• _What to produce_
Your reply should repeat all records verbatim and contain no images.

• _Data for processing_
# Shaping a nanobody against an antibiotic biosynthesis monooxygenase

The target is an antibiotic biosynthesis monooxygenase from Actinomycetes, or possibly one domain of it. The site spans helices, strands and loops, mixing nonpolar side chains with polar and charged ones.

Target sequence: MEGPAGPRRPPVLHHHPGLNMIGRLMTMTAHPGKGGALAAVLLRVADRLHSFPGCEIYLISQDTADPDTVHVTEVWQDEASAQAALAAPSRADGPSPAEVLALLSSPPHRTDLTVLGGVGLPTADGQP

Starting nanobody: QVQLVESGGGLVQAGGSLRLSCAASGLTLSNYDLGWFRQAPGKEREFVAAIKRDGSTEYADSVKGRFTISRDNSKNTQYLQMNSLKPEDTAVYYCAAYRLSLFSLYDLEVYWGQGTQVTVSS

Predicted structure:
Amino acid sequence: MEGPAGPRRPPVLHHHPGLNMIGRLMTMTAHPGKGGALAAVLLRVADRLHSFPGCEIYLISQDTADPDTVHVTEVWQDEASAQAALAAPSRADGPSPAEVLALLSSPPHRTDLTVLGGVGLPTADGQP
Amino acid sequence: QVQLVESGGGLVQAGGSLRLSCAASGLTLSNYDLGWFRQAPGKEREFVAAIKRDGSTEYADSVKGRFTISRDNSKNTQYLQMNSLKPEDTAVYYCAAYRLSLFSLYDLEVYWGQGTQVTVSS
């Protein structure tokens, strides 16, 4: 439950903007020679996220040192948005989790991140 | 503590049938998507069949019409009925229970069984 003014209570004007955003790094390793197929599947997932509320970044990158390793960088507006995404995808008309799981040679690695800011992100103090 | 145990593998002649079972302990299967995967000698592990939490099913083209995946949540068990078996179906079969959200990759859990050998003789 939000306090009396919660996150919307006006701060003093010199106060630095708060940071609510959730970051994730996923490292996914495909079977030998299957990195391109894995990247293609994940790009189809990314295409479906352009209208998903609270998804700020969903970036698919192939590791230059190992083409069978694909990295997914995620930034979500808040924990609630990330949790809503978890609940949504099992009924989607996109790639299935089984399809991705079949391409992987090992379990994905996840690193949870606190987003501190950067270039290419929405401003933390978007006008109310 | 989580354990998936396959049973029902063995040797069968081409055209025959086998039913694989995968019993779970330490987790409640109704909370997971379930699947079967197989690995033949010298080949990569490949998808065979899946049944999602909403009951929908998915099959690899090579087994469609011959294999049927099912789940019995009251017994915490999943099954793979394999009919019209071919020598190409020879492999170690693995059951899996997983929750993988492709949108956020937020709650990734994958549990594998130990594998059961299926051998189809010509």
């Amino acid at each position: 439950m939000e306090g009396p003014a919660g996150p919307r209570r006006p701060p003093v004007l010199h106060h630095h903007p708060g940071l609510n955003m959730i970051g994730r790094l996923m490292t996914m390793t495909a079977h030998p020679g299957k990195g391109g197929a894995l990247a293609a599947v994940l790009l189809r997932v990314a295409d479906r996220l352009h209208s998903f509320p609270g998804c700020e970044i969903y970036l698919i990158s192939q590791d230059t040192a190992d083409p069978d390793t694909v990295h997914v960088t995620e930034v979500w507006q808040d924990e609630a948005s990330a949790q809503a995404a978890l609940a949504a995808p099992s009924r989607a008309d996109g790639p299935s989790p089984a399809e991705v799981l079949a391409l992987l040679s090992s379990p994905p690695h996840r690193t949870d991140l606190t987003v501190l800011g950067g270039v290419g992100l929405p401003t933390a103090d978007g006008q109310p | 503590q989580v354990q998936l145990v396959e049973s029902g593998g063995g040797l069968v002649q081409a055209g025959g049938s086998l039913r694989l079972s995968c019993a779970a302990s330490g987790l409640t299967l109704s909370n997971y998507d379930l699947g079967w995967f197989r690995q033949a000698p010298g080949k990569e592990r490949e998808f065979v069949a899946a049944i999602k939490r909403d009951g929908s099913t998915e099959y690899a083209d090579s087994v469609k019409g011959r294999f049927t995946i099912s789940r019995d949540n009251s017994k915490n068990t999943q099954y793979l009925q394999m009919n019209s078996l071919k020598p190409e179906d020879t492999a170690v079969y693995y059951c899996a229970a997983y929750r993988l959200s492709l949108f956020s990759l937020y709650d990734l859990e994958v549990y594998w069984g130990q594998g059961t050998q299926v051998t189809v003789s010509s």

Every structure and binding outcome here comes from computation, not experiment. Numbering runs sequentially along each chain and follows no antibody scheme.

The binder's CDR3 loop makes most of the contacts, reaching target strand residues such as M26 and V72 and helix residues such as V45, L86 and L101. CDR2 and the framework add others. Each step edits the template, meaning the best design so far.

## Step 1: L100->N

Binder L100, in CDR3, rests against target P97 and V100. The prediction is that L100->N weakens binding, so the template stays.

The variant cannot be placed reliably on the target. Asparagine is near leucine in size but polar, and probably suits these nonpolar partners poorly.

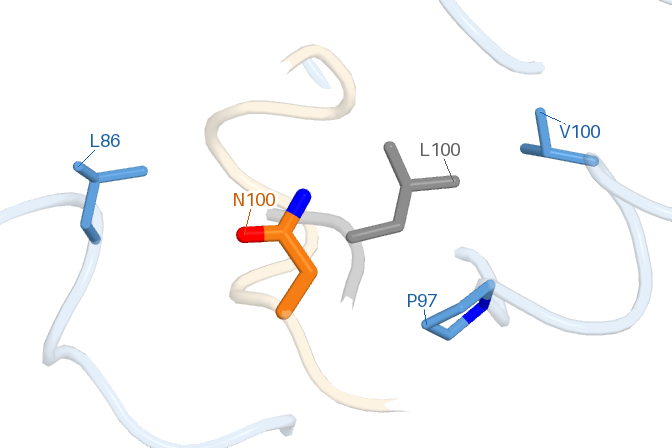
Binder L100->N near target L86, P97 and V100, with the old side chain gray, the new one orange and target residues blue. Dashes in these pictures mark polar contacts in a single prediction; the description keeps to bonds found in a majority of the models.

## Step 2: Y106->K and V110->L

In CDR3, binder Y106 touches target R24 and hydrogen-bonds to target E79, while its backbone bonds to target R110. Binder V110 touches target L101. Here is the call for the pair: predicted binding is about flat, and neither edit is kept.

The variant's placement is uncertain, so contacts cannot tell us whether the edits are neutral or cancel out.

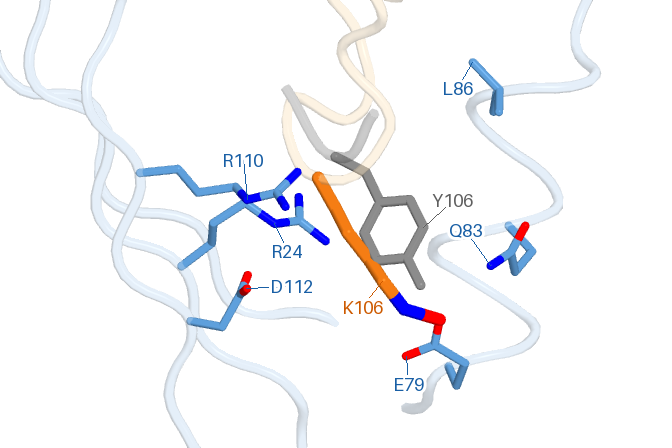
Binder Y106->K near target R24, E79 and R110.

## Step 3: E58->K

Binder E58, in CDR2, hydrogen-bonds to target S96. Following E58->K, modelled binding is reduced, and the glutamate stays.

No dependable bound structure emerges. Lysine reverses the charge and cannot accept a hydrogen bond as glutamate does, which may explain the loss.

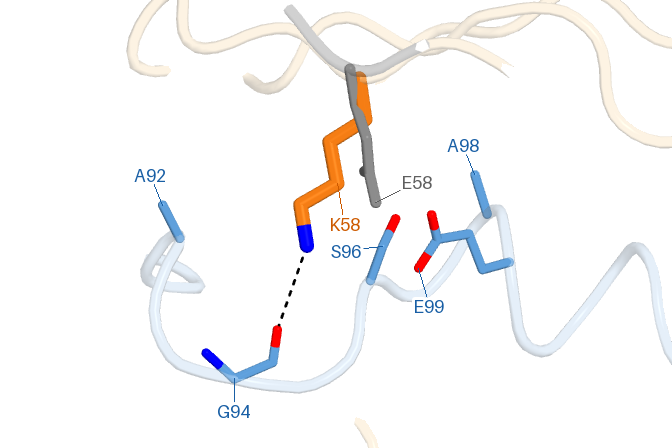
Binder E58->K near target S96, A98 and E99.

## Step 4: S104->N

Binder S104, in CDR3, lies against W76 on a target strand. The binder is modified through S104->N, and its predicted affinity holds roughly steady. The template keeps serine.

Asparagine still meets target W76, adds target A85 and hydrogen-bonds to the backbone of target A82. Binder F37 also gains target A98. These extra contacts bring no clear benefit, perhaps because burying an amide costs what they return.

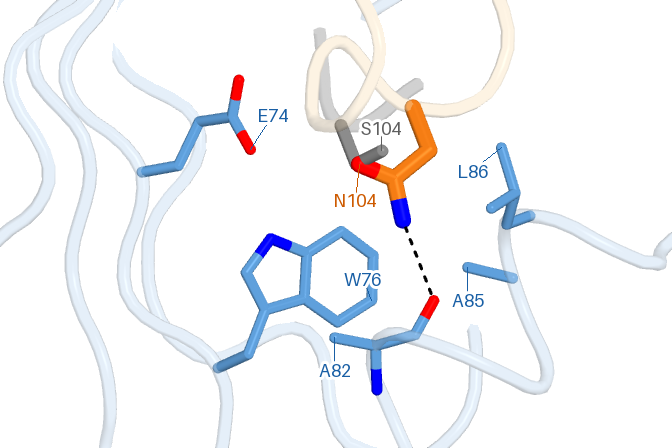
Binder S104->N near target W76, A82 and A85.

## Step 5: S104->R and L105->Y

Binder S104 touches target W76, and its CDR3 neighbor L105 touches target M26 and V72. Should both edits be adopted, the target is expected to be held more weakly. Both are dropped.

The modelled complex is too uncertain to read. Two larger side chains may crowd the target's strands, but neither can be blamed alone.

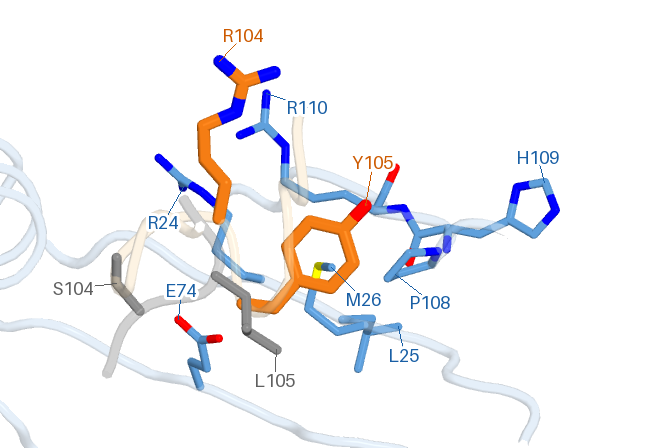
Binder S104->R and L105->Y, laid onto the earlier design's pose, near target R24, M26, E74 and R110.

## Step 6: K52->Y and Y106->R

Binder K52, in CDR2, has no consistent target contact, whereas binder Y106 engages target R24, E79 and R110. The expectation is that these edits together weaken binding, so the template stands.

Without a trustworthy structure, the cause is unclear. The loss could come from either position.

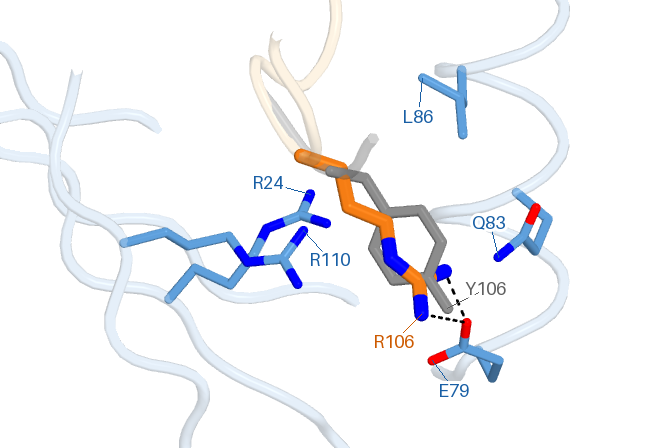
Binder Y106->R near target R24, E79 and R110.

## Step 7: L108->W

• _Exercise answer_
# Shaping a nanobody against an antibiotic biosynthesis monooxygenase

The target is an antibiotic biosynthesis monooxygenase from Actinomycetes, or possibly one domain of it. The site spans helices, strands and loops, mixing nonpolar side chains with polar and charged ones.

Target sequence: MEGPAGPRRPPVLHHHPGLNMIGRLMTMTAHPGKGGALAAVLLRVADRLHSFPGCEIYLISQDTADPDTVHVTEVWQDEASAQAALAAPSRADGPSPAEVLALLSSPPHRTDLTVLGGVGLPTADGQP

Starting nanobody: QVQLVESGGGLVQAGGSLRLSCAASGLTLSNYDLGWFRQAPGKEREFVAAIKRDGSTEYADSVKGRFTISRDNSKNTQYLQMNSLKPEDTAVYYCAAYRLSLFSLYDLEVYWGQGTQVTVSS

Predicted structure:
Amino acid sequence: MEGPAGPRRPPVLHHHPGLNMIGRLMTMTAHPGKGGALAAVLLRVADRLHSFPGCEIYLISQDTADPDTVHVTEVWQDEASAQAALAAPSRADGPSPAEVLALLSSPPHRTDLTVLGGVGLPTADGQP
Amino acid sequence: QVQLVESGGGLVQAGGSLRLSCAASGLTLSNYDLGWFRQAPGKEREFVAAIKRDGSTEYADSVKGRFTISRDNSKNTQYLQMNSLKPEDTAVYYCAAYRLSLFSLYDLEVYWGQGTQVTVSS
């Protein structure tokens, strides 16, 4: 439950903007020679996220040192948005989790991140 | 503590049938998507069949019409009925229970069984 003014209570004007955003790094390793197929599947997932509320970044990158390793960088507006995404995808008309799981040679690695800011992100103090 | 145990593998002649079972302990299967995967000698592990939490099913083209995946949540068990078996179906079969959200990759859990050998003789 939000306090009396919660996150919307006006701060003093010199106060630095708060940071609510959730970051994730996923490292996914495909079977030998299957990195391109894995990247293609994940790009189809990314295409479906352009209208998903609270998804700020969903970036698919192939590791230059190992083409069978694909990295997914995620930034979500808040924990609630990330949790809503978890609940949504099992009924989607996109790639299935089984399809991705079949391409992987090992379990994905996840690193949870606190987003501190950067270039290419929405401003933390978007006008109310 | 989580354990998936396959049973029902063995040797069968081409055209025959086998039913694989995968019993779970330490987790409640109704909370997971379930699947079967197989690995033949010298080949990569490949998808065979899946049944999602909403009951929908998915099959690899090579087994469609011959294999049927099912789940019995009251017994915490999943099954793979394999009919019209071919020598190409020879492999170690693995059951899996997983929750993988492709949108956020937020709650990734994958549990594998130990594998059961299926051998189809010509």
């Amino acid at each position: 439950m939000e306090g009396p003014a919660g996150p919307r209570r006006p701060p003093v004007l010199h106060h630095h903007p708060g940071l609510n955003m959730i970051g994730r790094l996923m490292t996914m390793t495909a079977h030998p020679g299957k990195g391109g197929a894995l990247a293609a599947v994940l790009l189809r997932v990314a295409d479906r996220l352009h209208s998903f509320p609270g998804c700020e970044i969903y970036l698919i990158s192939q590791d230059t040192a190992d083409p069978d390793t694909v990295h997914v960088t995620e930034v979500w507006q808040d924990e609630a948005s990330a949790q809503a995404a978890l609940a949504a995808p099992s009924r989607a008309d996109g790639p299935s989790p089984a399809e991705v799981l079949a391409l992987l040679s090992s379990p994905p690695h996840r690193t949870d991140l606190t987003v501190l800011g950067g270039v290419g992100l929405p401003t933390a103090d978007g006008q109310p | 503590q989580v354990q998936l145990v396959e049973s029902g593998g063995g040797l069968v002649q081409a055209g025959g049938s086998l039913r694989l079972s995968c019993a779970a302990s330490g987790l409640t299967l109704s909370n997971y998507d379930l699947g079967w995967f197989r690995q033949a000698p010298g080949k990569e592990r490949e998808f065979v069949a899946a049944i999602k939490r909403d009951g929908s099913t998915e099959y690899a083209d090579s087994v469609k019409g011959r294999f049927t995946i099912s789940r019995d949540n009251s017994k915490n068990t999943q099954y793979l009925q394999m009919n019209s078996l071919k020598p190409e179906d020879t492999a170690v079969y693995y059951c899996a229970a997983y929750r993988l959200s492709l949108f956020s990759l937020y709650d990734l859990e994958v549990y594998w069984g130990q594998g059961t050998q299926v051998t189809v003789s010509s």

Every structure and binding outcome here comes from computation, not experiment. Numbering runs sequentially along each chain and follows no antibody scheme.

The binder's CDR3 loop makes most of the contacts, reaching target strand residues such as M26 and V72 and helix residues such as V45, L86 and L101. CDR2 and the framework add others. Each step edits the template, meaning the best design so far.

## Step 1: L100->N

Binder L100, in CDR3, rests against target P97 and V100. The prediction is that L100->N weakens binding, so the template stays.

The variant cannot be placed reliably on the target. Asparagine is near leucine in size but polar, and probably suits these nonpolar partners poorly.

Binder L100->N near target L86, P97 and V100, with the old side chain gray, the new one orange and target residues blue. Dashes in these pictures mark polar contacts in a single prediction; the description keeps to bonds found in a majority of the models.

## Step 2: Y106->K and V110->L

In CDR3, binder Y106 touches target R24 and hydrogen-bonds to target E79, while its backbone bonds to target R110. Binder V110 touches target L101. Here is the call for the pair: predicted binding is about flat, and neither edit is kept.

The variant's placement is uncertain, so contacts cannot tell us whether the edits are neutral or cancel out.

Binder Y106->K near target R24, E79 and R110.

## Step 3: E58->K

Binder E58, in CDR2, hydrogen-bonds to target S96. Following E58->K, modelled binding is reduced, and the glutamate stays.

No dependable bound structure emerges. Lysine reverses the charge and cannot accept a hydrogen bond as glutamate does, which may explain the loss.

Binder E58->K near target S96, A98 and E99.

## Step 4: S104->N

Binder S104, in CDR3, lies against W76 on a target strand. The binder is modified through S104->N, and its predicted affinity holds roughly steady. The template keeps serine.

Asparagine still meets target W76, adds target A85 and hydrogen-bonds to the backbone of target A82. Binder F37 also gains target A98. These extra contacts bring no clear benefit, perhaps because burying an amide costs what they return.

Binder S104->N near target W76, A82 and A85.

## Step 5: S104->R and L105->Y

Binder S104 touches target W76, and its CDR3 neighbor L105 touches target M26 and V72. Should both edits be adopted, the target is expected to be held more weakly. Both are dropped.

The modelled complex is too uncertain to read. Two larger side chains may crowd the target's strands, but neither can be blamed alone.

Binder S104->R and L105->Y, laid onto the earlier design's pose, near target R24, M26, E74 and R110.

## Step 6: K52->Y and Y106->R

Binder K52, in CDR2, has no consistent target contact, whereas binder Y106 engages target R24, E79 and R110. The expectation is that these edits together weaken binding, so the template stands.

Without a trustworthy structure, the cause is unclear. The loss could come from either position.

Binder Y106->R near target R24, E79 and R110.

## Step 7: L108->W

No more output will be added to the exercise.